Of the 31 primer pairs that were used to amplify all 48 samples, only 12 yielded clear fragment peaks that could be reliably scored and amplified in all samples. An average of 73.5 alleles (3–8 per loci/population) was found per population analyzed. None of the samples that were genotyped shared the same multilocus genotype, indicating the absence of clones within our samples. Observed heterozygosity frequencies (Ho) ranged from 0.125 to 0.870, while expected (He) heterozygosity frequencies ranged from 0.119 to 0.812. Results from Genepop suggested that a total of seven loci deviated from Hardy-Weinberg equilibrium (HWE) after Bonferroni correction for at least one population (Fsar: sc58, sc90, sc75; Abu Shosha: sc72, sc75, sc85, sc82, sc96). However, only one locus (sc75) deviated from HWE in both populations (p Fsar < 0.001, p abushosha < 0.001). Results from MICROCHECKER showed the possible presence of null alleles for seven loci (Fsar: sc58, sc90, sc56, sc75; Abu Shoosha: sc90, sc75, sc85, sc82, sc96). Yet, only two of these loci showed consistent evidence for null alleles in both populations (sc90 and sc75). No significant linkage disequilibrium was detected for any pairs of loci (α = 0.05).

While it is noted that several markers developed here showed deviations from HWE, the disparity of these deviations among populations in all but one locus (sc75) suggests that other contributing factors different from null alleles might be the cause of this phenomena. Deviations from HWE linked to reduced heterozygosities seem to be rather common in other sponge species (Duran et al. 2004a; Whalan et al. 2005; Duran and Rützler 2006; Noyer 2010; Guardiola et al. 2011; Uriz and Turon 2012), and might be a consequence of limited dispersal leading to inbreeding, the presence of clonality, or both, rather than the presence of null alleles. Overall, it seems that heterozygote deficits might be a natural trend of sponges and, in the case of this study, it does not seem to be an artifact due to primer binding errors. However, further studies are warranted to test these hypotheses in S. carteri. The markers described in this study will certainly provide a valuable tool for this purpose.

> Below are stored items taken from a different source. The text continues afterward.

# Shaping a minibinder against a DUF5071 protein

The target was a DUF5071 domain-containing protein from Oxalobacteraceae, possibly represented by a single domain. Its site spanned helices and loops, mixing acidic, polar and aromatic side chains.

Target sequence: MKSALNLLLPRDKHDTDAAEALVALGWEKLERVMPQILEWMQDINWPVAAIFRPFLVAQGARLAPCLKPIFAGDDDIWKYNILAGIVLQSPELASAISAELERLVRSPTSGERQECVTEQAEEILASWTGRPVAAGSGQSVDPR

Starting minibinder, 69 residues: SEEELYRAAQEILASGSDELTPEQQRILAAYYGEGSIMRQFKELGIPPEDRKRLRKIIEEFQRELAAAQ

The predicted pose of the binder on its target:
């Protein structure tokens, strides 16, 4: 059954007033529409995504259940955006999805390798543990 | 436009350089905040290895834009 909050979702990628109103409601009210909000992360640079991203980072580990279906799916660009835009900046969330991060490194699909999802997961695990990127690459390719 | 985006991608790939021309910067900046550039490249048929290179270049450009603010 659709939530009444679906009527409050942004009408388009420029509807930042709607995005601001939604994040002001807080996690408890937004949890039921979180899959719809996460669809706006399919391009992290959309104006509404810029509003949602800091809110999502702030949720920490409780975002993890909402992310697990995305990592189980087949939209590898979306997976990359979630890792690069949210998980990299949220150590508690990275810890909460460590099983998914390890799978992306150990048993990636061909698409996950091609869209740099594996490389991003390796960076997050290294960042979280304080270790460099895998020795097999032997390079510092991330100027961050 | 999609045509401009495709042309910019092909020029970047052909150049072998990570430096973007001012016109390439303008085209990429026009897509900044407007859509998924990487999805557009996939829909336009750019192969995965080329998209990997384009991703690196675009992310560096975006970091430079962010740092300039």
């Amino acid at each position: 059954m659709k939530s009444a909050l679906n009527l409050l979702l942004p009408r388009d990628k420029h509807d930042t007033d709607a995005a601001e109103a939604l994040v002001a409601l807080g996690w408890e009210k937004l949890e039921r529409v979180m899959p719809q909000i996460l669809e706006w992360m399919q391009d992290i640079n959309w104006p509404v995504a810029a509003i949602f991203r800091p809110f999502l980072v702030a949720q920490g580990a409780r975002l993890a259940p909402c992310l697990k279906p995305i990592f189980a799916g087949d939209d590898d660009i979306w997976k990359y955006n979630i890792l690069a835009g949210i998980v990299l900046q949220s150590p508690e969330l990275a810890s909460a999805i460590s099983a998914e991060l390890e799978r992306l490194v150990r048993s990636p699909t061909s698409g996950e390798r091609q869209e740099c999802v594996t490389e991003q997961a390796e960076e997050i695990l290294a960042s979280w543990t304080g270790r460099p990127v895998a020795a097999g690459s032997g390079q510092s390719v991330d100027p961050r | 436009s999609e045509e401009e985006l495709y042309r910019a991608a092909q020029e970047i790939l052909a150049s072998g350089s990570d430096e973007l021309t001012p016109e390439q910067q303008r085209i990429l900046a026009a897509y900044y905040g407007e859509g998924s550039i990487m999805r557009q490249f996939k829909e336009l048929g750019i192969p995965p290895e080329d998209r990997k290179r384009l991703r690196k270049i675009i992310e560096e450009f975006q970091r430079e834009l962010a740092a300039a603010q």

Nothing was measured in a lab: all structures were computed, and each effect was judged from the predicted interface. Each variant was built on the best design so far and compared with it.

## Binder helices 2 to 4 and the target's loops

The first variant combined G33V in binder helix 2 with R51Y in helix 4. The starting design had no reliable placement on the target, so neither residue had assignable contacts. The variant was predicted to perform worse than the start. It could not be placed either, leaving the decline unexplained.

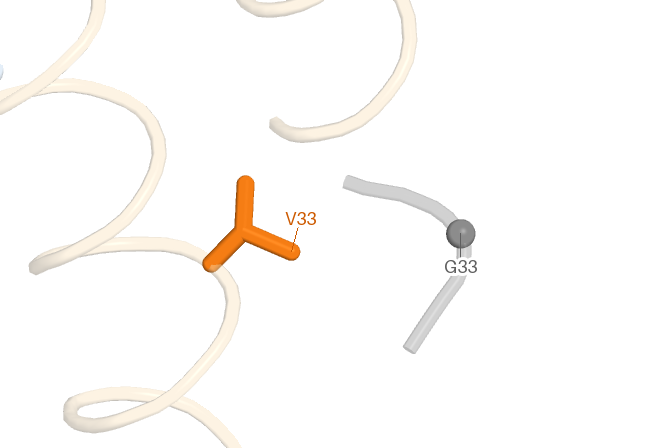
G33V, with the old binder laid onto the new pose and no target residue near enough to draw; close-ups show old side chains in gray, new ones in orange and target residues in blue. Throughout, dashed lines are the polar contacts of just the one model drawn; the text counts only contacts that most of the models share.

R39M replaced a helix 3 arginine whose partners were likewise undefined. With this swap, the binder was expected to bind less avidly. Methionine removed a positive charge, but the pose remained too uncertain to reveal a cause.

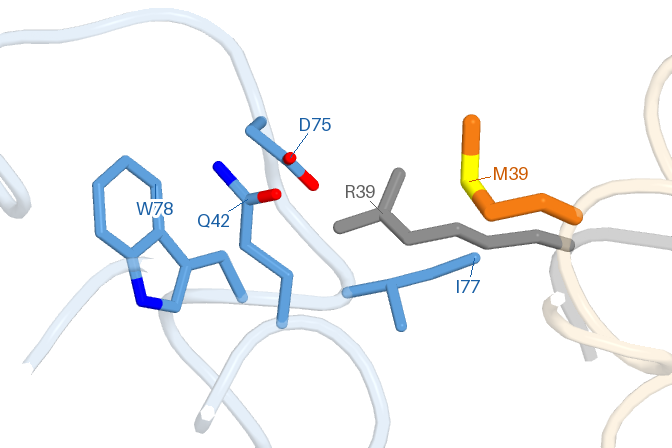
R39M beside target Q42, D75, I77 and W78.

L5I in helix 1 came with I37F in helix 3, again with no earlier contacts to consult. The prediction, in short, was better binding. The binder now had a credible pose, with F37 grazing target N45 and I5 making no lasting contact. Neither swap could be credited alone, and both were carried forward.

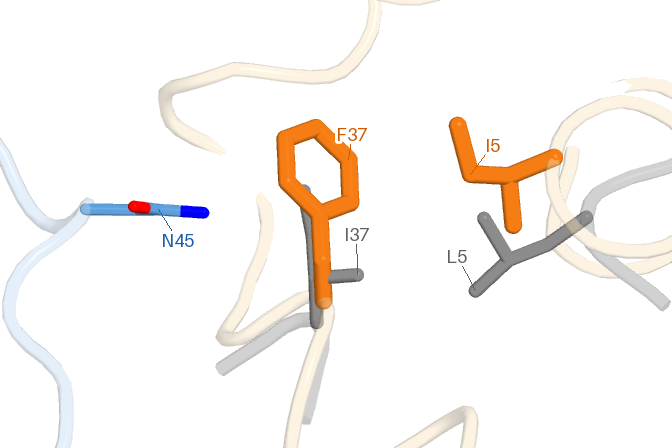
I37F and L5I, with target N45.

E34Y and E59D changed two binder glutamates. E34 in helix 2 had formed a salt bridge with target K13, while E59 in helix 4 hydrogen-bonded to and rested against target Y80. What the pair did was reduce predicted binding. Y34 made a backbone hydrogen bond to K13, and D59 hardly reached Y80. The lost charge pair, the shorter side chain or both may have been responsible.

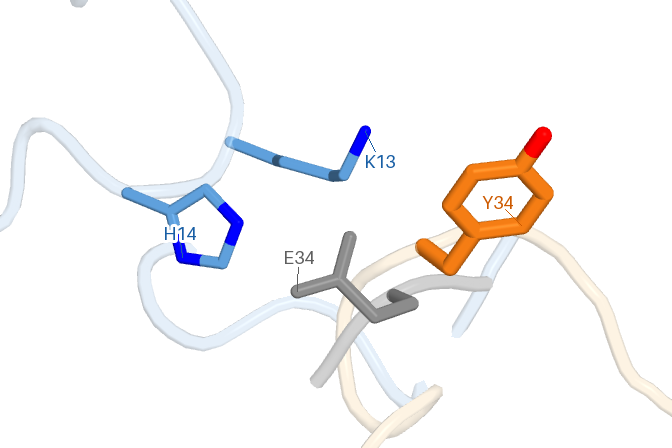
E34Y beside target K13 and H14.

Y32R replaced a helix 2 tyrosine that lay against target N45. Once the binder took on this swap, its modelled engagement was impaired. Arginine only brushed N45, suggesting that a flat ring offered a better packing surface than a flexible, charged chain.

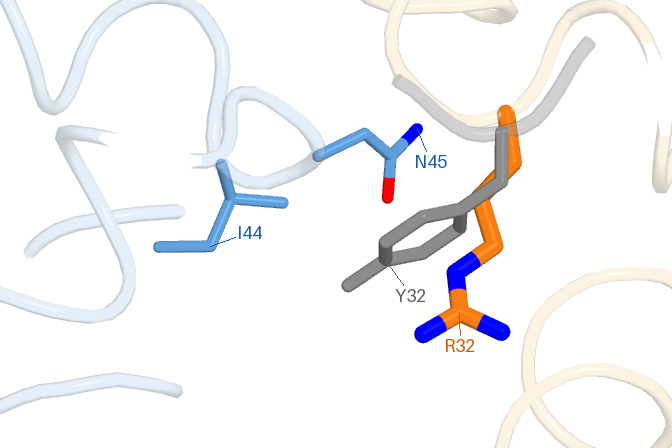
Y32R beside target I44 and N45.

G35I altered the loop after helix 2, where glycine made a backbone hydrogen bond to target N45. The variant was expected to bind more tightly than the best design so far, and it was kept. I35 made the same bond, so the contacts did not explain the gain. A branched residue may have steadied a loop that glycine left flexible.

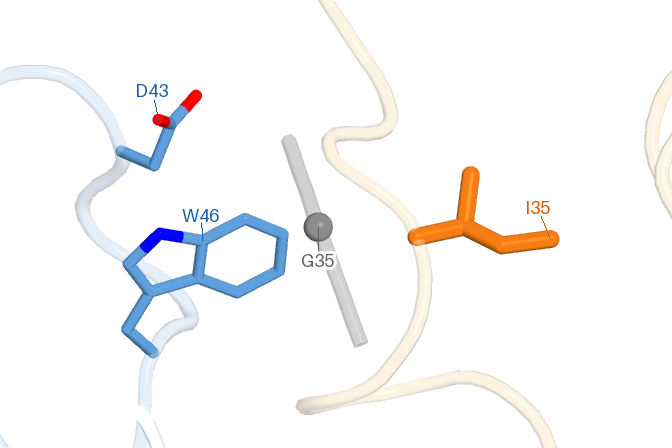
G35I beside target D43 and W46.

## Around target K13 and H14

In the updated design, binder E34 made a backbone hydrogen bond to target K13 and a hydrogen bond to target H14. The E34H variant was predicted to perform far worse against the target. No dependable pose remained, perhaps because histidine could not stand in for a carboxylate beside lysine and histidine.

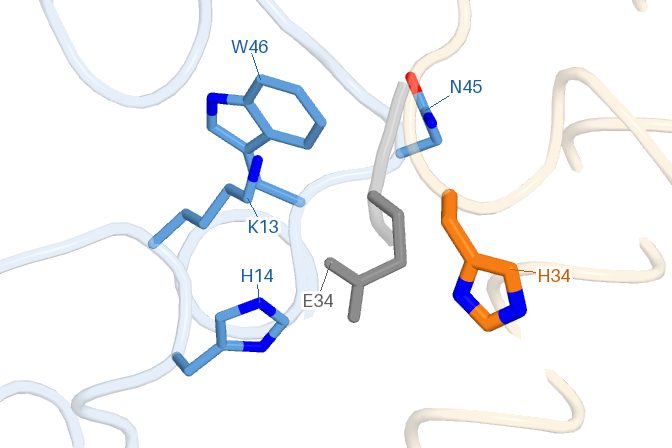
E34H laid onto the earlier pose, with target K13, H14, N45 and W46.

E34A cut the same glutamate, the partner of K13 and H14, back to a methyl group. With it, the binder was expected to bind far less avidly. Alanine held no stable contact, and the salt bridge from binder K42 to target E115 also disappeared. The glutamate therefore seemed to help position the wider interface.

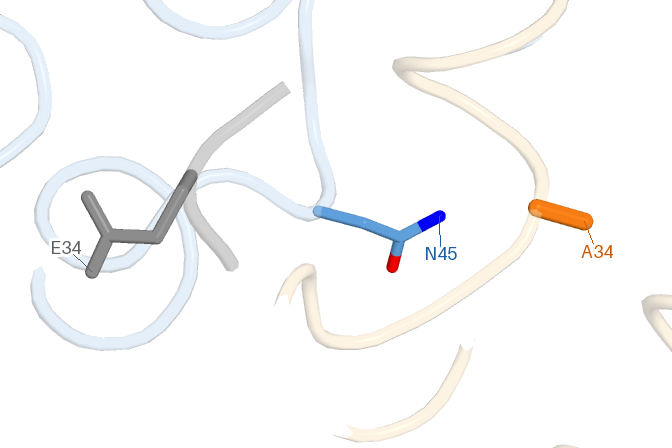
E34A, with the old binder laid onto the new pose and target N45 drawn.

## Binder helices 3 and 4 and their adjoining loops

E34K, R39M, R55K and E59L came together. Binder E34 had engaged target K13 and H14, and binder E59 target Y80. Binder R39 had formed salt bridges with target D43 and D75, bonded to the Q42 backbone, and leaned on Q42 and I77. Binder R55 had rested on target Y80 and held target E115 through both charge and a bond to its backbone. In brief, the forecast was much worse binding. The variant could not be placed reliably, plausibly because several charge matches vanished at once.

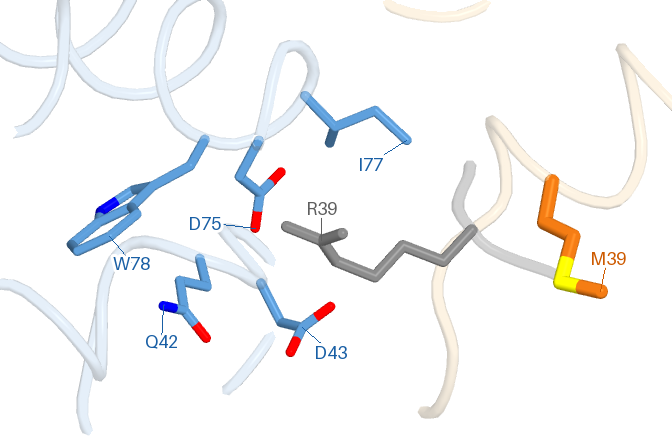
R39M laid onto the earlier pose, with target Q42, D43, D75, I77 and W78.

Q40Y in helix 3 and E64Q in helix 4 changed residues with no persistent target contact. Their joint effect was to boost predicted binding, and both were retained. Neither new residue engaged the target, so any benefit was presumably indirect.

The 12 microsatellite markers developed here will make useful contributions to the future studies of sponge population genetics. Until now, microsatellites have only been developed for eight species within all the Porifera (Duran et al. 2002; Knowlton et al. 2003; Blanquer et al. 2005; Hoshino and Fujita 2006; Noyer et al. 2009; Dailianis and Tsigenopoulos 2010; Gigliarelli et al. 2010; Guardiola et al. 2011) and have only been used for population-wide analyses in few species (Duran et al. 2004a; Calderón et al. 2007; Hoshino et al. 2008; Blanquer et al. 2009; Blanquer and Uriz 2010, 2011; Noyer 2010; Dailianis et al. 2011; Guardiola et al. 2011). The highly variable markers presented herein will be useful for determining fine scale variability between sponge populations and tools for determining species identification for cryptic taxa within this group. Due to strong spatial structure reported in some sponges (Duran et al. 2004b; Blanquer and Uriz 2010), microsatellite markers will be especially important for making strong ecological and evolutionary inferences.